» Records from a dataset:

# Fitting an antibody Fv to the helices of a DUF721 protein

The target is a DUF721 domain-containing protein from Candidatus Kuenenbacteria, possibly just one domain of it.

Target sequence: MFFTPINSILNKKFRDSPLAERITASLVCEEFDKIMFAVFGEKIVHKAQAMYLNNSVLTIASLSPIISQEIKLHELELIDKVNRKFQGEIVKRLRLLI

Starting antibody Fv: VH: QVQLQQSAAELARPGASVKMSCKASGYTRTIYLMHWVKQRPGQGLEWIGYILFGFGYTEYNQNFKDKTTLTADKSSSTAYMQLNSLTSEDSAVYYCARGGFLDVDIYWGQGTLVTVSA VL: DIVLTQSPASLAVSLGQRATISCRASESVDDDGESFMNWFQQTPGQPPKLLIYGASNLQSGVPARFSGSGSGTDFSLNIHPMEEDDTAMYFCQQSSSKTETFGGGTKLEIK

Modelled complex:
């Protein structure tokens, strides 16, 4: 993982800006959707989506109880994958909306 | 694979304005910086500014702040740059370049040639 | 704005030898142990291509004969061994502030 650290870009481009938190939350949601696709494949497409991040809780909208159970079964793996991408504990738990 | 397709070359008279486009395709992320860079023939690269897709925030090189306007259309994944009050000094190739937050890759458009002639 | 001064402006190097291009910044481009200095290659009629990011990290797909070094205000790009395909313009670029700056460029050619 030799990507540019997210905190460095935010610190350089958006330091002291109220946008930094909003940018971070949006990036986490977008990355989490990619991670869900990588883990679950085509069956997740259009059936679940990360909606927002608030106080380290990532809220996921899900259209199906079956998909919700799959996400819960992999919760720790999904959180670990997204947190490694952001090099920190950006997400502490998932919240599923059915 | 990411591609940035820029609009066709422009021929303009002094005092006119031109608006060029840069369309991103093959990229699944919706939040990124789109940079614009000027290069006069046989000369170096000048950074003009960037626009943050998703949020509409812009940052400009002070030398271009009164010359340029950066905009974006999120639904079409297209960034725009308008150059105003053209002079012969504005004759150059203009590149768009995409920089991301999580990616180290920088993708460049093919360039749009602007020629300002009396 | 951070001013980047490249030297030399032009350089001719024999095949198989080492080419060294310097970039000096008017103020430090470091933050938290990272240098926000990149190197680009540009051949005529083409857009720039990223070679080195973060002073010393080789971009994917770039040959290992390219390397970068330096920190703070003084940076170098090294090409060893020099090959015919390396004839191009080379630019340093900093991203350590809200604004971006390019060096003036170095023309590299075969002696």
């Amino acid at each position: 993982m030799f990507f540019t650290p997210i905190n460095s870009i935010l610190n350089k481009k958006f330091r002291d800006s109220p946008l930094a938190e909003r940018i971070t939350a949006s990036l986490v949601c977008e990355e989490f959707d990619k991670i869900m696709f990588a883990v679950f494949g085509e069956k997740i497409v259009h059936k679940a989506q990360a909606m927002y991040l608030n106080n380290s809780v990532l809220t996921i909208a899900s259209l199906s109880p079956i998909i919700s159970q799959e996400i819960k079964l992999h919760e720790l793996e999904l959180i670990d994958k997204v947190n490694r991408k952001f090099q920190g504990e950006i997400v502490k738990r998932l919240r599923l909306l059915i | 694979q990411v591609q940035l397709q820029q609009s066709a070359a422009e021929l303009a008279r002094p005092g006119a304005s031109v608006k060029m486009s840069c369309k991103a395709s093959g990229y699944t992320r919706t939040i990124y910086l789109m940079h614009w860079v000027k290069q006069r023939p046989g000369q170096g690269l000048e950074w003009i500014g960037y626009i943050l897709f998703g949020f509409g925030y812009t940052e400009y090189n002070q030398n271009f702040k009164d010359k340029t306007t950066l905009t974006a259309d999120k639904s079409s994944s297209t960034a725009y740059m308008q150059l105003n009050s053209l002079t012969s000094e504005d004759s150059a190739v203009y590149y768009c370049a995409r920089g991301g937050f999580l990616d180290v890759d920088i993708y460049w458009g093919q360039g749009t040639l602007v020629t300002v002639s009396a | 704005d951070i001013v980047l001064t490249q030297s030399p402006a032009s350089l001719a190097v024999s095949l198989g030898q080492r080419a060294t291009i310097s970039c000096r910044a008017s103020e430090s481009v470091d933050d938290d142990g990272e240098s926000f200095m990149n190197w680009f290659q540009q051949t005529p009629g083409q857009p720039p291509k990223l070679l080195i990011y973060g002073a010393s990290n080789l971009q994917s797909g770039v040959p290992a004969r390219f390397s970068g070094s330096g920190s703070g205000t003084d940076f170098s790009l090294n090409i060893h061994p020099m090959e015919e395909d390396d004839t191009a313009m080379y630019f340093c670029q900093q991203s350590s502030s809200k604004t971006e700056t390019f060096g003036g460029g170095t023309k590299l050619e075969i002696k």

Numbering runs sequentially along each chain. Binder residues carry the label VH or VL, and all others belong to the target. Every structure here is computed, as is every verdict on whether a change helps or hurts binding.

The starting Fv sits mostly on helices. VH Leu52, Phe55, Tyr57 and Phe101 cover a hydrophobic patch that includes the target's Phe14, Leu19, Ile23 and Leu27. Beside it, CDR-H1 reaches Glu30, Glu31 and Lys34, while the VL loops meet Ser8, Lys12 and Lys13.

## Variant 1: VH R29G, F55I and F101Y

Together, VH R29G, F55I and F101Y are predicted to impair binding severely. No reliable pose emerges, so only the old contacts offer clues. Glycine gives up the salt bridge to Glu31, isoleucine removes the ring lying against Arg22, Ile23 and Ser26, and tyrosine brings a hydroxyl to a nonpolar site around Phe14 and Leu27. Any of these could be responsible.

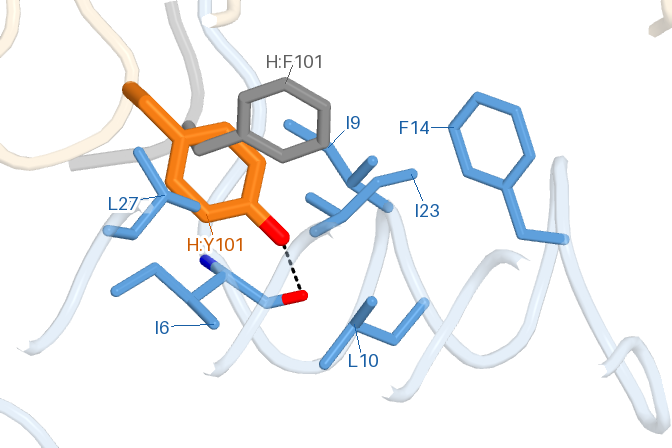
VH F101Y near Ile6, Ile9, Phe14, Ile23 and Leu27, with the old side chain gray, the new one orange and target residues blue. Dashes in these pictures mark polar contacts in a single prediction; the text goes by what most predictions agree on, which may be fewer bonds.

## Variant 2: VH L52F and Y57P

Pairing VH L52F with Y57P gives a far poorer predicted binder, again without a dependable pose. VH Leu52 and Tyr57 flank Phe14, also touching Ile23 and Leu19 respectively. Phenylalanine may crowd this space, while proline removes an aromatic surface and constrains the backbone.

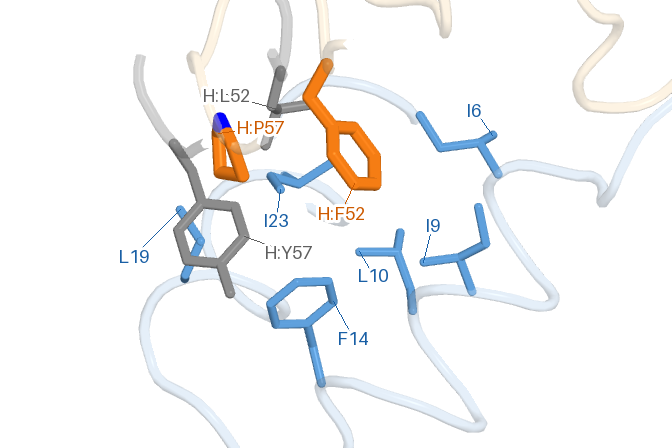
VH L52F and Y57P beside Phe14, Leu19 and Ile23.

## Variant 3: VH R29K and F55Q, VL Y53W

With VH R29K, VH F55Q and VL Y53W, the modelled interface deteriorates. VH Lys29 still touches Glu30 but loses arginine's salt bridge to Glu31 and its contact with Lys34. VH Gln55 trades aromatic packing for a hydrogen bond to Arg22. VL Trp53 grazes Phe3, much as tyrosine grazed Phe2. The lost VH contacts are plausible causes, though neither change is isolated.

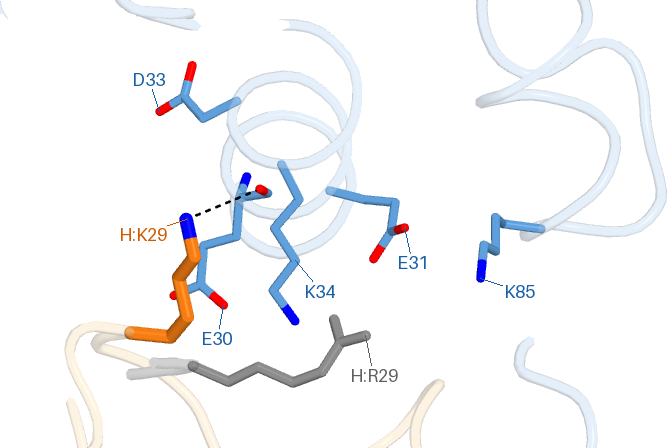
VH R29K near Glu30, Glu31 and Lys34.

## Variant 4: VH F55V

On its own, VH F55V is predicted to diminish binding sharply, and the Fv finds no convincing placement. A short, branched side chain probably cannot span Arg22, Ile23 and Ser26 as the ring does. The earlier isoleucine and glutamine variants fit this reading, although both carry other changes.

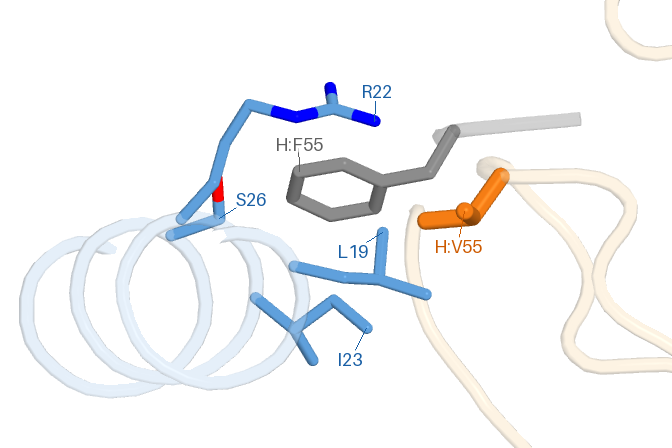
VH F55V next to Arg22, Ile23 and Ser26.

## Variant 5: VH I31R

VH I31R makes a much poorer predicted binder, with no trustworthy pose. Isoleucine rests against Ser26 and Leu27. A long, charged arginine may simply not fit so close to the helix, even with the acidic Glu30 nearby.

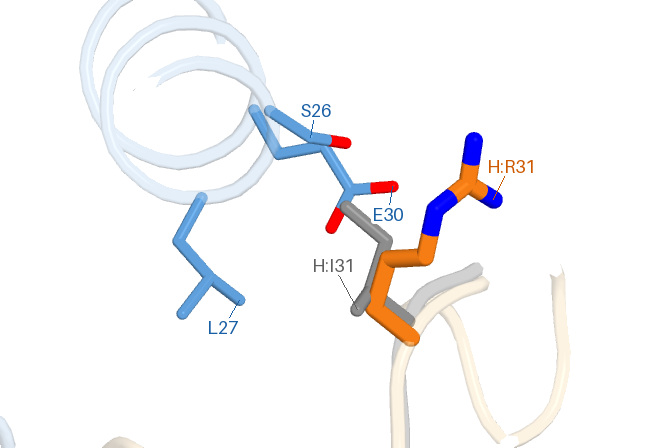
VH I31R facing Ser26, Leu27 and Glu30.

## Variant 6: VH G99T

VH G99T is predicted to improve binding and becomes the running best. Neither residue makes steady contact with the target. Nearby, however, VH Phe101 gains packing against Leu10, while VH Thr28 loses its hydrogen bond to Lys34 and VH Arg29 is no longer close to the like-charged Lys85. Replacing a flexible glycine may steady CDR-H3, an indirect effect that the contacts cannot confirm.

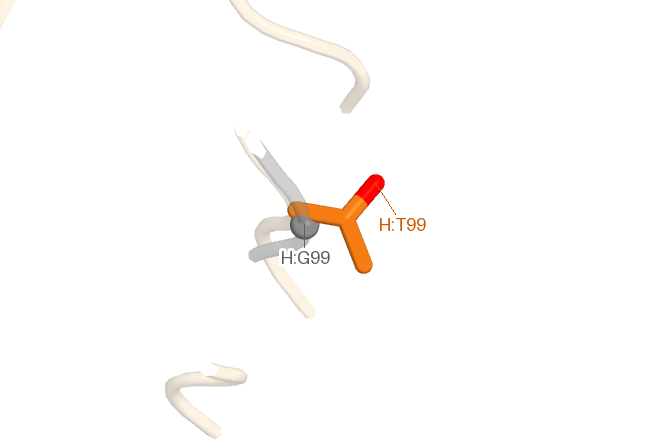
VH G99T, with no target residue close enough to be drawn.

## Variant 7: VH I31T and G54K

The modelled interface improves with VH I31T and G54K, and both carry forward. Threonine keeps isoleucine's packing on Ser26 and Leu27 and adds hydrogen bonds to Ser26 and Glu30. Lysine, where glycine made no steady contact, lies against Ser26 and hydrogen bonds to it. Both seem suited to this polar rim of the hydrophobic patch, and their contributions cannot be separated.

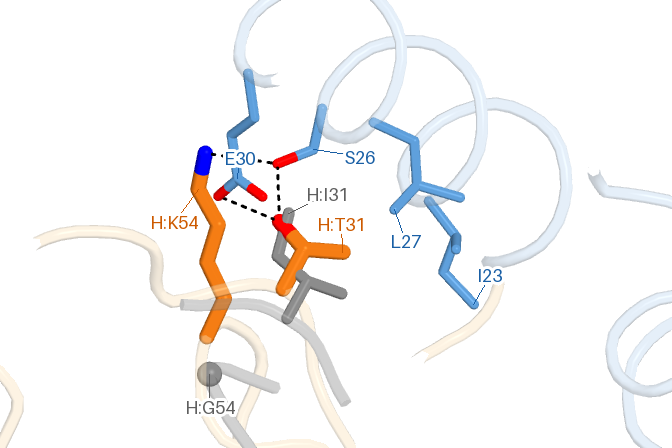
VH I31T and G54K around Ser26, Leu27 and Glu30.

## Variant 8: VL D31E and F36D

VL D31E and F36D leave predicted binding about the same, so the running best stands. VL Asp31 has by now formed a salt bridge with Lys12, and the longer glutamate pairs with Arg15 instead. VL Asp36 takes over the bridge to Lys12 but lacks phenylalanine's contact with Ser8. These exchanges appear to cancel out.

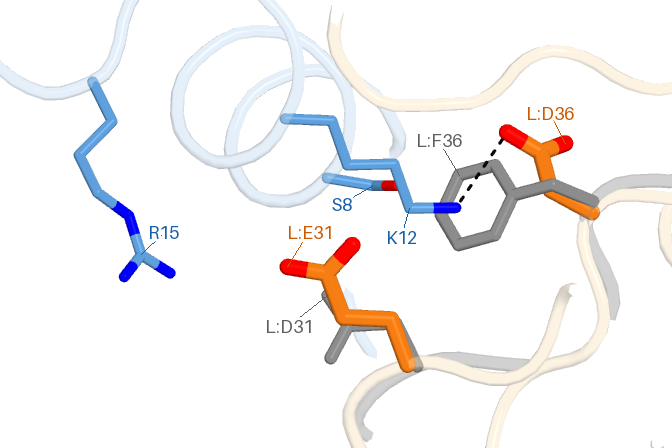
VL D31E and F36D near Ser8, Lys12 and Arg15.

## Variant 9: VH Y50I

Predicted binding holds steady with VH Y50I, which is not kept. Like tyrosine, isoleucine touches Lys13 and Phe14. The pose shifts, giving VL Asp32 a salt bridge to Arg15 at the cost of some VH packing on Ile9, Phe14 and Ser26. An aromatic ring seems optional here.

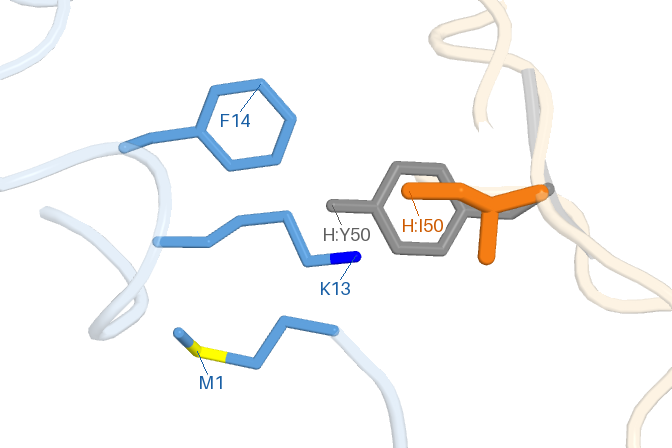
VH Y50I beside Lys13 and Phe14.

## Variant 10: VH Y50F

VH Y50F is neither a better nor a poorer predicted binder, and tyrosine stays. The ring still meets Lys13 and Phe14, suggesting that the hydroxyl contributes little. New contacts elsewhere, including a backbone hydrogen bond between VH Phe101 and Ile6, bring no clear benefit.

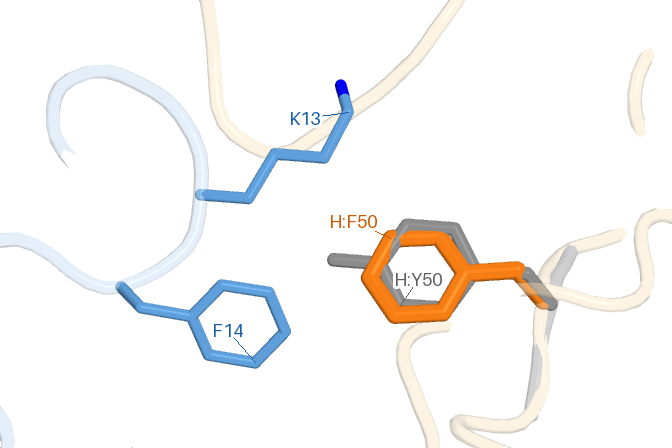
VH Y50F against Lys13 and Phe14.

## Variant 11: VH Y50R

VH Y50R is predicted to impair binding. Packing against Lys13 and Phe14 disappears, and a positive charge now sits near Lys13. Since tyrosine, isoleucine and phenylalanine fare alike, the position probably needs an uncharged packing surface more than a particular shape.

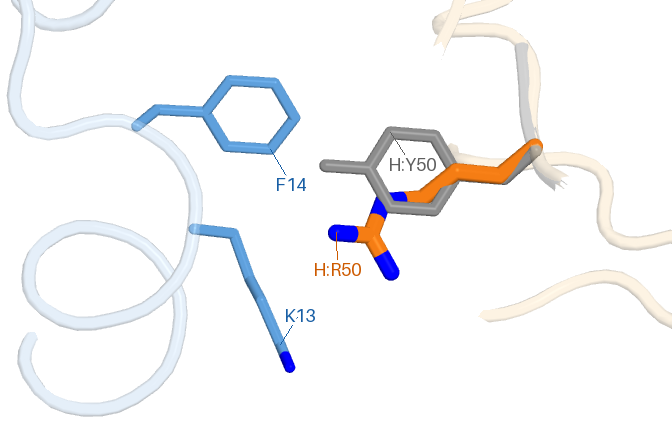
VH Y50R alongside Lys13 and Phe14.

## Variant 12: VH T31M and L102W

» TASK DESCRIPTION: Work out how many lines above have the string "removes" in them, and give only the number.

» ANSWER TO THIS PROBLEM: 2